Exercise prompt:
Copy every record that follows, word for word.

[Items listed in a dataset]
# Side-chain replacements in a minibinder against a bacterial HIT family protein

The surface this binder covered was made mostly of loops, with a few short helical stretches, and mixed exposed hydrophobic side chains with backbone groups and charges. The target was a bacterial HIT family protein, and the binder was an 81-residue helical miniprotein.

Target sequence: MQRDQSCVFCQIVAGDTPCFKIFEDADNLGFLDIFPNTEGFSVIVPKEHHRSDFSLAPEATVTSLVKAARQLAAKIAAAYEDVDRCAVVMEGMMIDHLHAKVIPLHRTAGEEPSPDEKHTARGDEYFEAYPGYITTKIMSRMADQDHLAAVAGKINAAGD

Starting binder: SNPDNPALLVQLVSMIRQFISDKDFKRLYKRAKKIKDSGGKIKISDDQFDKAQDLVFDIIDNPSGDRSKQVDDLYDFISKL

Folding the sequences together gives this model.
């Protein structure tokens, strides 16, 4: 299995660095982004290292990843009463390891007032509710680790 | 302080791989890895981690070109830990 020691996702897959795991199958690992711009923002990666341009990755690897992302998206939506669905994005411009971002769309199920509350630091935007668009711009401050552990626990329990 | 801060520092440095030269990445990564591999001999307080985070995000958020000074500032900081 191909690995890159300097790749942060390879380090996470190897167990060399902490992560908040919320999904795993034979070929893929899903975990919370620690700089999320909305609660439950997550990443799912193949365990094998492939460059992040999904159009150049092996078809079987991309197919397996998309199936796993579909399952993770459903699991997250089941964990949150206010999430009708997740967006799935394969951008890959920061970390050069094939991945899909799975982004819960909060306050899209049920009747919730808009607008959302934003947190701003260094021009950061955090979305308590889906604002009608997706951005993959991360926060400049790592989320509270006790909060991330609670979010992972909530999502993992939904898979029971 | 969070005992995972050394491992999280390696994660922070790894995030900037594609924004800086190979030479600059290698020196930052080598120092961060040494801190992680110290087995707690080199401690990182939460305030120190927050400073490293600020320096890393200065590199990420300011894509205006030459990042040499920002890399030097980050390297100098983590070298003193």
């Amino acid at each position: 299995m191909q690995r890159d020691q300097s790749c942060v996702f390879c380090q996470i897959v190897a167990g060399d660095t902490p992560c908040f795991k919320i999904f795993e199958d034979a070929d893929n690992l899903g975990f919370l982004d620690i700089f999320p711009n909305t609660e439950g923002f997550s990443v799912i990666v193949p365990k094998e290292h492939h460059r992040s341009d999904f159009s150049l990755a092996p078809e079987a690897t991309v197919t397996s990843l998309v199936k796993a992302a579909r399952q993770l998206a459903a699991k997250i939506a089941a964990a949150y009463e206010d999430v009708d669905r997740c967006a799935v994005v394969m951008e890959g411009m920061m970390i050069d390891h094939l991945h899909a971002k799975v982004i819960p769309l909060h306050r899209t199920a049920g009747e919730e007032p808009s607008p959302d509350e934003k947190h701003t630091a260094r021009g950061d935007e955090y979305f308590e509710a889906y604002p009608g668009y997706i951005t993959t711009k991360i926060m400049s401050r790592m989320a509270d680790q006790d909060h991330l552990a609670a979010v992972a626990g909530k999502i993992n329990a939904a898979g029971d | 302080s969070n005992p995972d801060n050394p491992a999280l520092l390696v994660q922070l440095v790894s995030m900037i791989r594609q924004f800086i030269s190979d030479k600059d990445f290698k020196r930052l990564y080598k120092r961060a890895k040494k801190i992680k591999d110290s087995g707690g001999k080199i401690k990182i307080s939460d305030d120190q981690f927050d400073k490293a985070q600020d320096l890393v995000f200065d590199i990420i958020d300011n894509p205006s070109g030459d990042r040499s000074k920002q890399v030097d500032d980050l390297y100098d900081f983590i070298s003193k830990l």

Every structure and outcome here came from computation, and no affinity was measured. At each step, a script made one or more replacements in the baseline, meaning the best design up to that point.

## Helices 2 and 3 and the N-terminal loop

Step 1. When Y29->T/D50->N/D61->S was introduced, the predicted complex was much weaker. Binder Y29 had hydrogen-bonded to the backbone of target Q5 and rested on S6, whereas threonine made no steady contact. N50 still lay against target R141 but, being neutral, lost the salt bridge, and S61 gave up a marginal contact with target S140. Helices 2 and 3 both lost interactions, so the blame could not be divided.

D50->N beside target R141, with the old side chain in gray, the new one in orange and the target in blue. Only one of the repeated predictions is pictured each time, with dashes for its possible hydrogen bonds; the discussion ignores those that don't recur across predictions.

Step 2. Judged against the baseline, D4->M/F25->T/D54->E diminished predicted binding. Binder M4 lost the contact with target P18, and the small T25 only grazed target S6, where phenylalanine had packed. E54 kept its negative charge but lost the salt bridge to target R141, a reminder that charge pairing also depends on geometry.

Answer area:
# Side-chain replacements in a minibinder against a bacterial HIT family protein

The surface this binder covered was made mostly of loops, with a few short helical stretches, and mixed exposed hydrophobic side chains with backbone groups and charges. The target was a bacterial HIT family protein, and the binder was an 81-residue helical miniprotein.

Target sequence: MQRDQSCVFCQIVAGDTPCFKIFEDADNLGFLDIFPNTEGFSVIVPKEHHRSDFSLAPEATVTSLVKAARQLAAKIAAAYEDVDRCAVVMEGMMIDHLHAKVIPLHRTAGEEPSPDEKHTARGDEYFEAYPGYITTKIMSRMADQDHLAAVAGKINAAGD

Starting binder: SNPDNPALLVQLVSMIRQFISDKDFKRLYKRAKKIKDSGGKIKISDDQFDKAQDLVFDIIDNPSGDRSKQVDDLYDFISKL

Folding the sequences together gives this model.
């Protein structure tokens, strides 16, 4: 299995660095982004290292990843009463390891007032509710680790 | 302080791989890895981690070109830990 020691996702897959795991199958690992711009923002990666341009990755690897992302998206939506669905994005411009971002769309199920509350630091935007668009711009401050552990626990329990 | 801060520092440095030269990445990564591999001999307080985070995000958020000074500032900081 191909690995890159300097790749942060390879380090996470190897167990060399902490992560908040919320999904795993034979070929893929899903975990919370620690700089999320909305609660439950997550990443799912193949365990094998492939460059992040999904159009150049092996078809079987991309197919397996998309199936796993579909399952993770459903699991997250089941964990949150206010999430009708997740967006799935394969951008890959920061970390050069094939991945899909799975982004819960909060306050899209049920009747919730808009607008959302934003947190701003260094021009950061955090979305308590889906604002009608997706951005993959991360926060400049790592989320509270006790909060991330609670979010992972909530999502993992939904898979029971 | 969070005992995972050394491992999280390696994660922070790894995030900037594609924004800086190979030479600059290698020196930052080598120092961060040494801190992680110290087995707690080199401690990182939460305030120190927050400073490293600020320096890393200065590199990420300011894509205006030459990042040499920002890399030097980050390297100098983590070298003193």
């Amino acid at each position: 299995m191909q690995r890159d020691q300097s790749c942060v996702f390879c380090q996470i897959v190897a167990g060399d660095t902490p992560c908040f795991k919320i999904f795993e199958d034979a070929d893929n690992l899903g975990f919370l982004d620690i700089f999320p711009n909305t609660e439950g923002f997550s990443v799912i990666v193949p365990k094998e290292h492939h460059r992040s341009d999904f159009s150049l990755a092996p078809e079987a690897t991309v197919t397996s990843l998309v199936k796993a992302a579909r399952q993770l998206a459903a699991k997250i939506a089941a964990a949150y009463e206010d999430v009708d669905r997740c967006a799935v994005v394969m951008e890959g411009m920061m970390i050069d390891h094939l991945h899909a971002k799975v982004i819960p769309l909060h306050r899209t199920a049920g009747e919730e007032p808009s607008p959302d509350e934003k947190h701003t630091a260094r021009g950061d935007e955090y979305f308590e509710a889906y604002p009608g668009y997706i951005t993959t711009k991360i926060m400049s401050r790592m989320a509270d680790q006790d909060h991330l552990a609670a979010v992972a626990g909530k999502i993992n329990a939904a898979g029971d | 302080s969070n005992p995972d801060n050394p491992a999280l520092l390696v994660q922070l440095v790894s995030m900037i791989r594609q924004f800086i030269s190979d030479k600059d990445f290698k020196r930052l990564y080598k120092r961060a890895k040494k801190i992680k591999d110290s087995g707690g001999k080199i401690k990182i307080s939460d305030d120190q981690f927050d400073k490293a985070q600020d320096l890393v995000f200065d590199i990420i958020d300011n894509p205006s070109g030459d990042r040499s000074k920002q890399v030097d500032d980050l390297y100098d900081f983590i070298s003193k830990l």

Every structure and outcome here came from computation, and no affinity was measured. At each step, a script made one or more replacements in the baseline, meaning the best design up to that point.

## Helices 2 and 3 and the N-terminal loop

Step 1. When Y29->T/D50->N/D61->S was introduced, the predicted complex was much weaker. Binder Y29 had hydrogen-bonded to the backbone of target Q5 and rested on S6, whereas threonine made no steady contact. N50 still lay against target R141 but, being neutral, lost the salt bridge, and S61 gave up a marginal contact with target S140. Helices 2 and 3 both lost interactions, so the blame could not be divided.

D50->N beside target R141, with the old side chain in gray, the new one in orange and the target in blue. Only one of the repeated predictions is pictured each time, with dashes for its possible hydrogen bonds; the discussion ignores those that don't recur across predictions.

Step 2. Judged against the baseline, D4->M/F25->T/D54->E diminished predicted binding. Binder M4 lost the contact with target P18, and the small T25 only grazed target S6, where phenylalanine had packed. E54 kept its negative charge but lost the salt bridge to target R141, a reminder that charge pairing also depends on geometry.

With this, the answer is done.